Little Children (2006)
*½/****
starring Kate Winslet, Patrick Wilson, Jennifer Connelly, Gregg Edelman
screenplay by Todd Field & Tom Perrotta
directed by Todd Field
by Walter Chaw Kate Winslet is a joy if no longer a revelation, and in Todd Field's Little Children, she demonstrates the kind of courage that has made her the most essential actress of her generation. Aside from Winslet, Little Children feels like a burlesque of deep-feeling pictures: the lesser of two possible sophomore efforts from the guy who brought us In the Bedroom, which was, in 2001, my since-regretted pick for best of the year. (I can be a sucker for well-played big emotions, I guess.) But Little Children is icy, stentorian, and patrician in its staginess and self-consciousness, and its disdain for its subject matter is front and centre.

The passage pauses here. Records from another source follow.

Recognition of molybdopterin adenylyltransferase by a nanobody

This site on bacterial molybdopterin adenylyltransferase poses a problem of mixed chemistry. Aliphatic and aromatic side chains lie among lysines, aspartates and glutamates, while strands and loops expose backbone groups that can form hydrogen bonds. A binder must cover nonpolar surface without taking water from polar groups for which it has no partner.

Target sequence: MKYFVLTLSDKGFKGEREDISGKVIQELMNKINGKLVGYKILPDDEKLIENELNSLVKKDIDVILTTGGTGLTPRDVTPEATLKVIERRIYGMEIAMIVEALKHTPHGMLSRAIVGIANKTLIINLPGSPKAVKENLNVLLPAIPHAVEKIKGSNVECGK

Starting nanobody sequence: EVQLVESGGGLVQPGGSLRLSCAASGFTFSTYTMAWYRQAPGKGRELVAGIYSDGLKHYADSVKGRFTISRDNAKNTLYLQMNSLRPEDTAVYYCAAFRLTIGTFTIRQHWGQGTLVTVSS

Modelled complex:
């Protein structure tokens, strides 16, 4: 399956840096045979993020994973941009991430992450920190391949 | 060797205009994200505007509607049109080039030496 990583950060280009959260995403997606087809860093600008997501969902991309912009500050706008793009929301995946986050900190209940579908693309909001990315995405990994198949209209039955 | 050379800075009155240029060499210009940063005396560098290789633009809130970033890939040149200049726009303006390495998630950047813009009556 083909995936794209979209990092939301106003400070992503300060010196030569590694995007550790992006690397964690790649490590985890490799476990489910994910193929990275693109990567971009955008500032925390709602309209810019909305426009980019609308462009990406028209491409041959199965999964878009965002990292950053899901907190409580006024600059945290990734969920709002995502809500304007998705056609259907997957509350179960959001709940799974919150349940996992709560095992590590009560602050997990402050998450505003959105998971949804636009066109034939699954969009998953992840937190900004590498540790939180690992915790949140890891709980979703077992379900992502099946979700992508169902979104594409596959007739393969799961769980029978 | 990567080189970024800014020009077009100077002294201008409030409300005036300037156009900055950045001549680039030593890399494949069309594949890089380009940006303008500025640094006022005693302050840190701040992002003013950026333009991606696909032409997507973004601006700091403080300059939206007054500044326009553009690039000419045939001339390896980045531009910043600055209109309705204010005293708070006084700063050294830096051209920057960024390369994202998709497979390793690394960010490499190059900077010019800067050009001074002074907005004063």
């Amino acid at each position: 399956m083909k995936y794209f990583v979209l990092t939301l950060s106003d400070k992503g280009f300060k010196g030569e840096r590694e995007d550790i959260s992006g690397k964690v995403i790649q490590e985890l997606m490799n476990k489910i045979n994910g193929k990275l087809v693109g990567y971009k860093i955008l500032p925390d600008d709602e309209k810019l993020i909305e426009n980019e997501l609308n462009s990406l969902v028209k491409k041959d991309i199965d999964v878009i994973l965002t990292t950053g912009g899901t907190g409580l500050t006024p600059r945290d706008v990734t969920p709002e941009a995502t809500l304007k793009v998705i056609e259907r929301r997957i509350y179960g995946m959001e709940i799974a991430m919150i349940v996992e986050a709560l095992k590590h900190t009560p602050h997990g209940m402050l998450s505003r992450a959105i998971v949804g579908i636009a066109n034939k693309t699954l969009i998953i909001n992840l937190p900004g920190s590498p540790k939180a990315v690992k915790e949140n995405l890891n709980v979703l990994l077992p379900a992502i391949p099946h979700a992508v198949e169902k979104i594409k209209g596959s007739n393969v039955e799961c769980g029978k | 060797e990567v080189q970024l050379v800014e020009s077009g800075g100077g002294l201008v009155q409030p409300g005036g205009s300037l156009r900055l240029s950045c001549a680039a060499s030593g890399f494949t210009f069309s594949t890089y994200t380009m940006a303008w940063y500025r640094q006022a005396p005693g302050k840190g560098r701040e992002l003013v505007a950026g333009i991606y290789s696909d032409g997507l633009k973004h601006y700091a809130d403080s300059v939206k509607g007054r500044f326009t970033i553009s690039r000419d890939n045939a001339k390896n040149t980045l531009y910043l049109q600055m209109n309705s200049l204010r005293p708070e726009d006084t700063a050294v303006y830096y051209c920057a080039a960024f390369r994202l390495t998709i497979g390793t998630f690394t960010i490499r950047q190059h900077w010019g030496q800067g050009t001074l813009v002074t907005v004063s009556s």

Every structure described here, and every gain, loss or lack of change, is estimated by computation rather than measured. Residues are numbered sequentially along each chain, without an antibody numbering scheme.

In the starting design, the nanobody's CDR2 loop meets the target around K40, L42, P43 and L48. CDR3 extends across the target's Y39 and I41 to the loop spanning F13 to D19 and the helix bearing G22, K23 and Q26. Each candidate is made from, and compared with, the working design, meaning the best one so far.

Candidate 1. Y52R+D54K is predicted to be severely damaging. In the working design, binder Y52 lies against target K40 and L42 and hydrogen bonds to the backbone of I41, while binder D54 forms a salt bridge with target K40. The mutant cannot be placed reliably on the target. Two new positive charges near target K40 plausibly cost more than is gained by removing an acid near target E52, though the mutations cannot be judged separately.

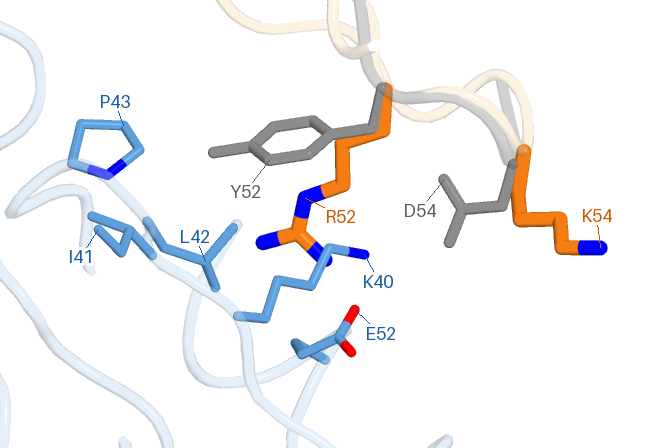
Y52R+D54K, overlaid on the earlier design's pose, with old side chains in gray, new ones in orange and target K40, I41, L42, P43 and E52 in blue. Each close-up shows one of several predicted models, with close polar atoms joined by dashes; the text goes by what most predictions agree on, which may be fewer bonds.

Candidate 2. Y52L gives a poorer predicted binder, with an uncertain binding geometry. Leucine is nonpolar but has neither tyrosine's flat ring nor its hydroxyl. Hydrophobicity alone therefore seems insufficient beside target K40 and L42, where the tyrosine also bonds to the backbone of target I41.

The picture presents its tale of suburban woe as the world's most condescending fairytale, inserting an omniscient narrator in a way that, along with the upcoming Stranger Than Fiction, makes me wonder what it is about unseen movers that is so seductive in the modern conversation. I also wonder how Field and co-screenwriter Tom Perrotta (adapting his own book) could have rationalized the amount of bile mustered in reconfiguring American Beauty to include a raincoat perv (Jackie Earle Haley, the heart and soul of the film–if also its patsy and mule) and a sweaty adultery punctuated fatally by a winking nod to Madame Bovary.